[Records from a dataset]

——————

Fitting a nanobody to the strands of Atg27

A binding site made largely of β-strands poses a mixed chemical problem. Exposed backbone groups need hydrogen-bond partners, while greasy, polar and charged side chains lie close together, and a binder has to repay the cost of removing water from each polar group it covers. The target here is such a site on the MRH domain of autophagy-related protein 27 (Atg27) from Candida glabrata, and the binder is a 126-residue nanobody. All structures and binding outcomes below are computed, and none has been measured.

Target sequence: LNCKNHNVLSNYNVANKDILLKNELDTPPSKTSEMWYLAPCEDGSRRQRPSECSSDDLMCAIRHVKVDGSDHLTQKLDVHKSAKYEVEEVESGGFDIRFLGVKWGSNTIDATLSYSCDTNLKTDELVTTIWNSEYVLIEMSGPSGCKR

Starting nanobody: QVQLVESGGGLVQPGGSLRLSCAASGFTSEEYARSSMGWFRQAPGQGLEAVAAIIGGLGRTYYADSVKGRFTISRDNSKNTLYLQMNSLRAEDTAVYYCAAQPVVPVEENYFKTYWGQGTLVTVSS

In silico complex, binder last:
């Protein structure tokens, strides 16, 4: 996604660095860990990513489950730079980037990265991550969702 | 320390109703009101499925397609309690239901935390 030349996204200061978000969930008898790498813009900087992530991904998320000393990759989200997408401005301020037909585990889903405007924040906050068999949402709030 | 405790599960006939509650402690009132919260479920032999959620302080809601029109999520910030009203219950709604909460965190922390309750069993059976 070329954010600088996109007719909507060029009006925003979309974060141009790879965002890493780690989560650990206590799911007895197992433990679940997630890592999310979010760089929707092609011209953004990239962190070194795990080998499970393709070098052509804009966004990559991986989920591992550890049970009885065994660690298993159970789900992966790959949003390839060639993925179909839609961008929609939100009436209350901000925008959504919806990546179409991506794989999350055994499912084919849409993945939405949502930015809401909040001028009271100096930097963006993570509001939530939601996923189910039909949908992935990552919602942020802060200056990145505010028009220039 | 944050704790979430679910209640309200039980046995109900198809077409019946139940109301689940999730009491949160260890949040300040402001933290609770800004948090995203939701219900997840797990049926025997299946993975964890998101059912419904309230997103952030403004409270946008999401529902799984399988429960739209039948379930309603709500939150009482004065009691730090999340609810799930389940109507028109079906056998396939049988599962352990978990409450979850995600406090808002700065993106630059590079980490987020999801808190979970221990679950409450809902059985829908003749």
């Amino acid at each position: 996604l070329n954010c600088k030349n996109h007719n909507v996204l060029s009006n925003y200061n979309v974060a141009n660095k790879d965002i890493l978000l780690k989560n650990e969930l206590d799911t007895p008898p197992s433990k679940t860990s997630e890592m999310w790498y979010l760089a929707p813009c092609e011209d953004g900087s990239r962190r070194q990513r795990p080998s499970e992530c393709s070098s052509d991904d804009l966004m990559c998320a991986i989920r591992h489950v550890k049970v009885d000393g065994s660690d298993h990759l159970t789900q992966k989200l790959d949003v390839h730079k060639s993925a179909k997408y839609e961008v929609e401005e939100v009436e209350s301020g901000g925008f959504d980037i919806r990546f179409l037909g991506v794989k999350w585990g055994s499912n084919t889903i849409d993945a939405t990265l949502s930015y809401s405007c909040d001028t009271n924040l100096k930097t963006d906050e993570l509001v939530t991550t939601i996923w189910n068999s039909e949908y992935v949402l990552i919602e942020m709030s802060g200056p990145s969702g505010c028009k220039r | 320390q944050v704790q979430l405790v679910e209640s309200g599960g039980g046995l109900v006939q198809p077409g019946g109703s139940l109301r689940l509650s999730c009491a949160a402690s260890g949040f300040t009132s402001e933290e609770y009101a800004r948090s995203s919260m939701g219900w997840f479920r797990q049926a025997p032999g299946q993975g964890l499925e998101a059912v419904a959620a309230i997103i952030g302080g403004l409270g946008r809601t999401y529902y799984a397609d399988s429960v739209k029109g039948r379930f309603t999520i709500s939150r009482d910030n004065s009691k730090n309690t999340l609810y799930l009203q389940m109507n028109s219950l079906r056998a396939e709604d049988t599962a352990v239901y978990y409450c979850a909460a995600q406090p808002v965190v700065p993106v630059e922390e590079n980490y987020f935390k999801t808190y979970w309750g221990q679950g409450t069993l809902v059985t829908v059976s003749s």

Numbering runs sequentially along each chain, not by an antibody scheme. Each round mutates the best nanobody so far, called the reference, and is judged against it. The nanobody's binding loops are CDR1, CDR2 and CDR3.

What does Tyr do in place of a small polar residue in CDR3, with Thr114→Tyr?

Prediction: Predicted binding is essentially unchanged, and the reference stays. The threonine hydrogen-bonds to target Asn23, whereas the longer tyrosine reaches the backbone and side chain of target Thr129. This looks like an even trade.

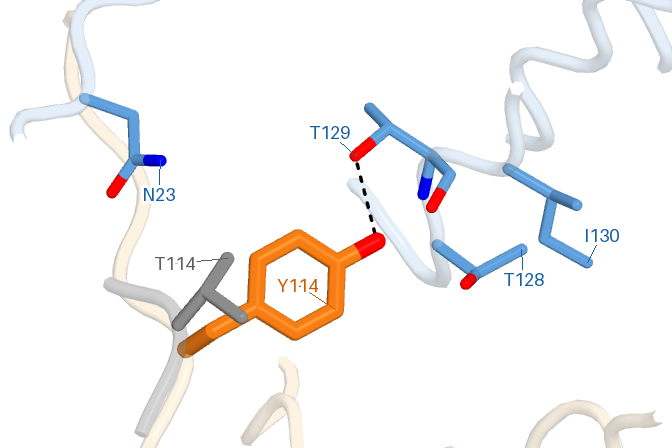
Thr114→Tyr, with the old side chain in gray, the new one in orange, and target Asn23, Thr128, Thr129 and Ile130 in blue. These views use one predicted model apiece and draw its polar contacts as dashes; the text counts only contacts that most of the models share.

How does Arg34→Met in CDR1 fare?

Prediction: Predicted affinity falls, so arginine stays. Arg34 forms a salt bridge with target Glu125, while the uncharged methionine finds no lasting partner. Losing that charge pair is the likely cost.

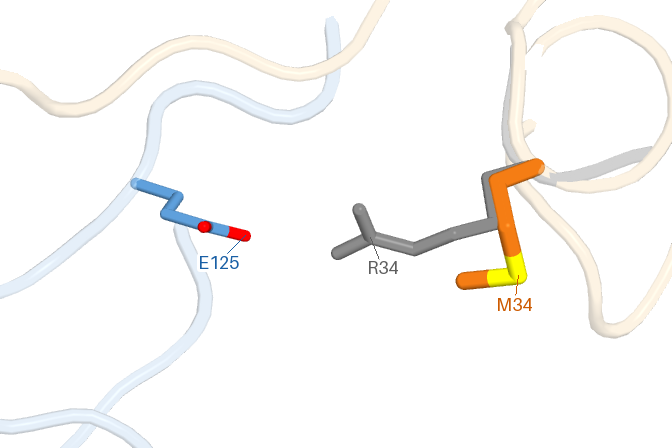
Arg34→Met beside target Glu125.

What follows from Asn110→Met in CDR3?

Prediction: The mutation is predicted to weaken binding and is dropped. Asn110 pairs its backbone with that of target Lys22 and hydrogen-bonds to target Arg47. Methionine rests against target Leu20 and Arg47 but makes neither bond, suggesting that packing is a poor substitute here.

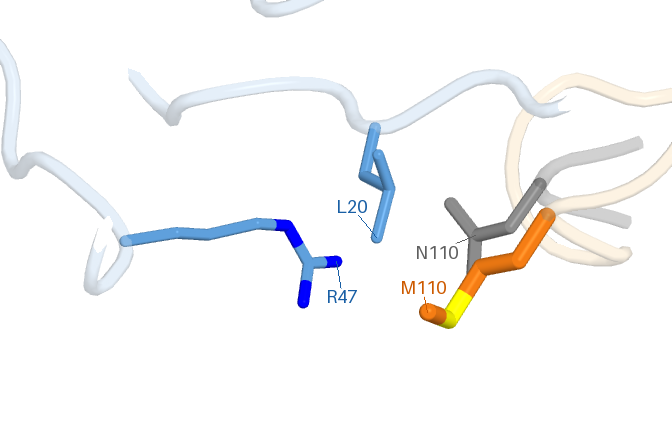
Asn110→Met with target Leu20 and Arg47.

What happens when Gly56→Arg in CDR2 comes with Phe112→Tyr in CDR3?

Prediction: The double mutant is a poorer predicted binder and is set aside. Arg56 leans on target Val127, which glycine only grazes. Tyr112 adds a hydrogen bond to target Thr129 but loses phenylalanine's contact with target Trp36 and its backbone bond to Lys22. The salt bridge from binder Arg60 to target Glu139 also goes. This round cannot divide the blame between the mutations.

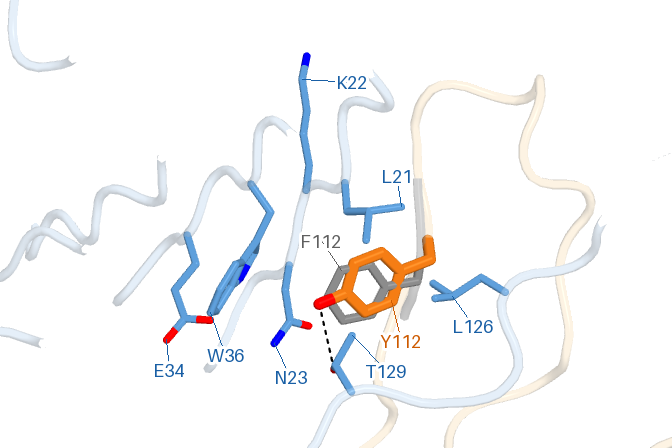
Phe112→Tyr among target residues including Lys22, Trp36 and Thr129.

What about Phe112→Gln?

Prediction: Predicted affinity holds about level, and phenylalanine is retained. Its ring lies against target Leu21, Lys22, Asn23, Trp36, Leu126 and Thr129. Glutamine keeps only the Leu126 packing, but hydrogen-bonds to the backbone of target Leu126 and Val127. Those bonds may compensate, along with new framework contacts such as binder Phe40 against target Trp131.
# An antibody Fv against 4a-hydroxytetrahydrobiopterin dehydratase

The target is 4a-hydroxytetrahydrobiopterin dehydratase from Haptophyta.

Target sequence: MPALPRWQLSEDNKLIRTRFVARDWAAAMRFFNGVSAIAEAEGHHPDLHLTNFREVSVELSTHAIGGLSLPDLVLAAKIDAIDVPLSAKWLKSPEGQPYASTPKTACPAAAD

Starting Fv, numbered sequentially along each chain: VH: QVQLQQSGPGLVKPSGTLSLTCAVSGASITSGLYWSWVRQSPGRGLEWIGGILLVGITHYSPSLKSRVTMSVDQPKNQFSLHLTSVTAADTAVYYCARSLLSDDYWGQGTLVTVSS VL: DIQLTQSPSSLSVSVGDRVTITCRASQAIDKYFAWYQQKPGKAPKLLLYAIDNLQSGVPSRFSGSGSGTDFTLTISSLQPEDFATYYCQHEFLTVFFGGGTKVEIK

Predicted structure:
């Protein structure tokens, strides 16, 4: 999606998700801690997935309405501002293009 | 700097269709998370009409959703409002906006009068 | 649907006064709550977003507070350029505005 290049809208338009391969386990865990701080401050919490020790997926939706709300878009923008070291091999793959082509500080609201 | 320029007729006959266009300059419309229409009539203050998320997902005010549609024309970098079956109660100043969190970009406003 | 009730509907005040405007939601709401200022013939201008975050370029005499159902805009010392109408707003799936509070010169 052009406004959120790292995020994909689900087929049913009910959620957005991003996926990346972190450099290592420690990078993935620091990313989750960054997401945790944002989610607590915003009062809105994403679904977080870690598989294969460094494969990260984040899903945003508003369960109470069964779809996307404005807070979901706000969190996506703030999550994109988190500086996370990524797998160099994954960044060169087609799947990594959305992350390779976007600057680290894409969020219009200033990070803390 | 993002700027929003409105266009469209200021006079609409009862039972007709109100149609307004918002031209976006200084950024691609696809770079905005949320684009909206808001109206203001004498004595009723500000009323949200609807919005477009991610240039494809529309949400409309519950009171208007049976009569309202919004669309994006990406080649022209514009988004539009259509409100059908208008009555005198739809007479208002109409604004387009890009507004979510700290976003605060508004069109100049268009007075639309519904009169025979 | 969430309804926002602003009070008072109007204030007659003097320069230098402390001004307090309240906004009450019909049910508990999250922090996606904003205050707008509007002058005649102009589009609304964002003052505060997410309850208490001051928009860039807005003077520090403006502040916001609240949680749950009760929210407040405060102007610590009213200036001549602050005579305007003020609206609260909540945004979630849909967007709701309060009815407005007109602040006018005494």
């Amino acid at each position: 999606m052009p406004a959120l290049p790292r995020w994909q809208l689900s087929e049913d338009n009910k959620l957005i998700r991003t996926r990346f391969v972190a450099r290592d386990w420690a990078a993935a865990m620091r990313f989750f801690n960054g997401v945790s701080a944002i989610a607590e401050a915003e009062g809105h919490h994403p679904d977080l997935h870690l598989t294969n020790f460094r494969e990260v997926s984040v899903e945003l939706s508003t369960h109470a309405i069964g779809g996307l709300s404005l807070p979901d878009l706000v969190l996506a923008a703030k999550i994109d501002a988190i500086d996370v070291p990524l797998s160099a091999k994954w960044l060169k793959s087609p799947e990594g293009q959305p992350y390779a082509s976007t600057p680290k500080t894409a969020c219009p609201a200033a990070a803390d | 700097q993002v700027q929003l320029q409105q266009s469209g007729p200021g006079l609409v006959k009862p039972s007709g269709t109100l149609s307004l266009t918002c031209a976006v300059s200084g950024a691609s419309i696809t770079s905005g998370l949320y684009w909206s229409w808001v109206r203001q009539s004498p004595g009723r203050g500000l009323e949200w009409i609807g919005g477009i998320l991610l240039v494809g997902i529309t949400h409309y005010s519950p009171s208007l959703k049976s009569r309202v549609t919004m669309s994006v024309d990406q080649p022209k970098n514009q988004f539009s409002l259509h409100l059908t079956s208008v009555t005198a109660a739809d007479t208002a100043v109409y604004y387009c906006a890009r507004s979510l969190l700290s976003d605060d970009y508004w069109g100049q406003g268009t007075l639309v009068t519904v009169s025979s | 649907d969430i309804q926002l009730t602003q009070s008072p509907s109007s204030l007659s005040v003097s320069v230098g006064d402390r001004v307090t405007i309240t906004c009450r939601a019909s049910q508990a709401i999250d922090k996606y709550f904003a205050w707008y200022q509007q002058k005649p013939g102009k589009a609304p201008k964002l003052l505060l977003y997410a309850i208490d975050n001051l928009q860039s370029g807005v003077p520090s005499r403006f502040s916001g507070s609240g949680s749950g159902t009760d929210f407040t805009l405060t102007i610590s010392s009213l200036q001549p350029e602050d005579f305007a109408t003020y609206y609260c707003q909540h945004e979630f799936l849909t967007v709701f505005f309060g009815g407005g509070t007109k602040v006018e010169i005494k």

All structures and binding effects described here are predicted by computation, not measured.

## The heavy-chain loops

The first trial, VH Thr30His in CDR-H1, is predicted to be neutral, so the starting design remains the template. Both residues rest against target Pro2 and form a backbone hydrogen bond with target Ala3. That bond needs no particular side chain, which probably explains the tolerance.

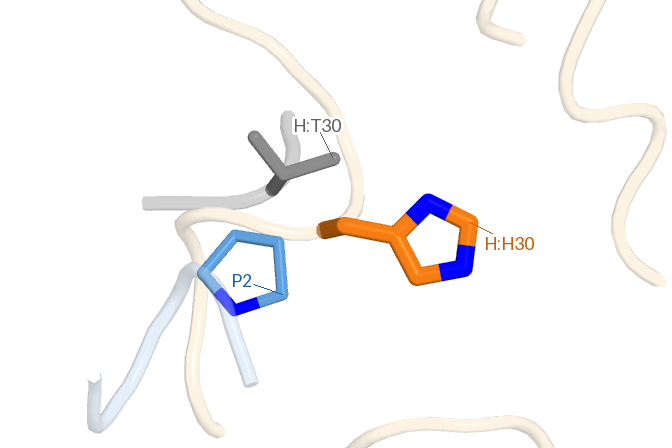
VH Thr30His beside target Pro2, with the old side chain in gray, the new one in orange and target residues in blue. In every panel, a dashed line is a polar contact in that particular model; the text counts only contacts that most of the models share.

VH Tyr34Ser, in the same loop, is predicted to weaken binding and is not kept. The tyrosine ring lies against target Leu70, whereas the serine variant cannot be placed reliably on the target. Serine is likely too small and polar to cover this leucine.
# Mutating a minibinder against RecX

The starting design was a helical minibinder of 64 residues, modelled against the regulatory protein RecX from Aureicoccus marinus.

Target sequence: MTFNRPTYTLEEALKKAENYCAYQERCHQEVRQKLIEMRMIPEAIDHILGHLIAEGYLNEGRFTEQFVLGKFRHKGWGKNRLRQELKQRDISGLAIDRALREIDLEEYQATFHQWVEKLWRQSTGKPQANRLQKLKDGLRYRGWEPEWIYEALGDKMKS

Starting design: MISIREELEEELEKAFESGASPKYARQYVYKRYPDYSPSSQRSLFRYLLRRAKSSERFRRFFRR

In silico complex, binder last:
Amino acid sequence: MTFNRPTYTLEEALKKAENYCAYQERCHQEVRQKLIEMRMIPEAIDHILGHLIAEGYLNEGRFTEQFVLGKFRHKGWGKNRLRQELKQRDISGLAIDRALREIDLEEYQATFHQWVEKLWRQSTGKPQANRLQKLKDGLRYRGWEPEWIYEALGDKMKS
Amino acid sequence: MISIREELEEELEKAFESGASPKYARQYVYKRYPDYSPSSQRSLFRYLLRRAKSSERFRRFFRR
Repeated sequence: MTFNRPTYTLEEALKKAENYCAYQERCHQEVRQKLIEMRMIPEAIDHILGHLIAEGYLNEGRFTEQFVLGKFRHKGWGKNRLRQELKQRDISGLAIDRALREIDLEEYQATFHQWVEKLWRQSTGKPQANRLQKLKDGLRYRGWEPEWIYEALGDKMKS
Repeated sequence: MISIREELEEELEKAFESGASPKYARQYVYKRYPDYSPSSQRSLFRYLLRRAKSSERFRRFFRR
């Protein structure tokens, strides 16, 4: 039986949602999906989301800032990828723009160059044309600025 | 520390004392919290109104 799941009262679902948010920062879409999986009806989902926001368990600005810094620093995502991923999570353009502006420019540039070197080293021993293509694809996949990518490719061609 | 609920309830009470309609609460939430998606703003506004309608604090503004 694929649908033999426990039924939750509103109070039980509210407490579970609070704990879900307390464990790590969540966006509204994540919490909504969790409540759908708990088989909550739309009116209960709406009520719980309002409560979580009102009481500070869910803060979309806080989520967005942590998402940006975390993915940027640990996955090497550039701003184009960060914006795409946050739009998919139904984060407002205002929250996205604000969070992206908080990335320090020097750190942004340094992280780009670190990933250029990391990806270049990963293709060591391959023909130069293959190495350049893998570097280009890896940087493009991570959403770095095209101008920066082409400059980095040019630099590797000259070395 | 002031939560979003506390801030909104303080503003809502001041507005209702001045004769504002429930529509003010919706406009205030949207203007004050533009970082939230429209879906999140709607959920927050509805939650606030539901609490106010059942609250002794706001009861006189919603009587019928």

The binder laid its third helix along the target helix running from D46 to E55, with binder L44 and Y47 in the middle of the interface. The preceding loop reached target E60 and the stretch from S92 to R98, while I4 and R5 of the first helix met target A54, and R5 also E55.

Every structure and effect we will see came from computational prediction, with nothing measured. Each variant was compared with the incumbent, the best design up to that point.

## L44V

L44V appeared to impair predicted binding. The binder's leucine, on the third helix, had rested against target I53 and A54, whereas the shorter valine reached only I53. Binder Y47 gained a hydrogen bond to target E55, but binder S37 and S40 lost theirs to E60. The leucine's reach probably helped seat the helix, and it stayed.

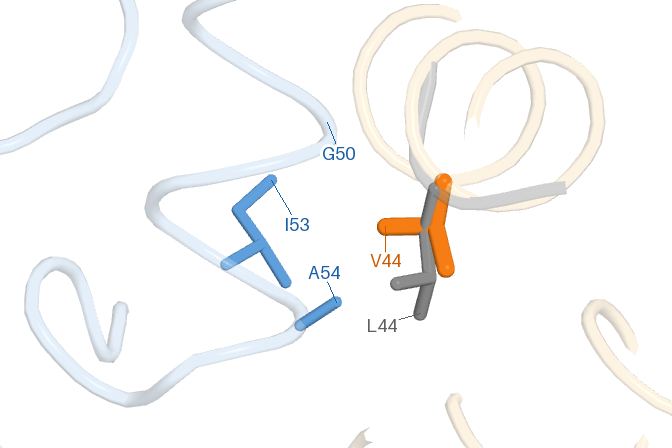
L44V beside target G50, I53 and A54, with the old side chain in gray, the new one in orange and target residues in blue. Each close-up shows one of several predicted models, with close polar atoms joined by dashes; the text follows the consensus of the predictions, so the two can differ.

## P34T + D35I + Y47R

——————

* **ABOUT THIS TASK**: Within the records, in how many lines does the string "likely" occur? Give the number and no other text.

* **RESULT FOR THIS EXERCISE**: 2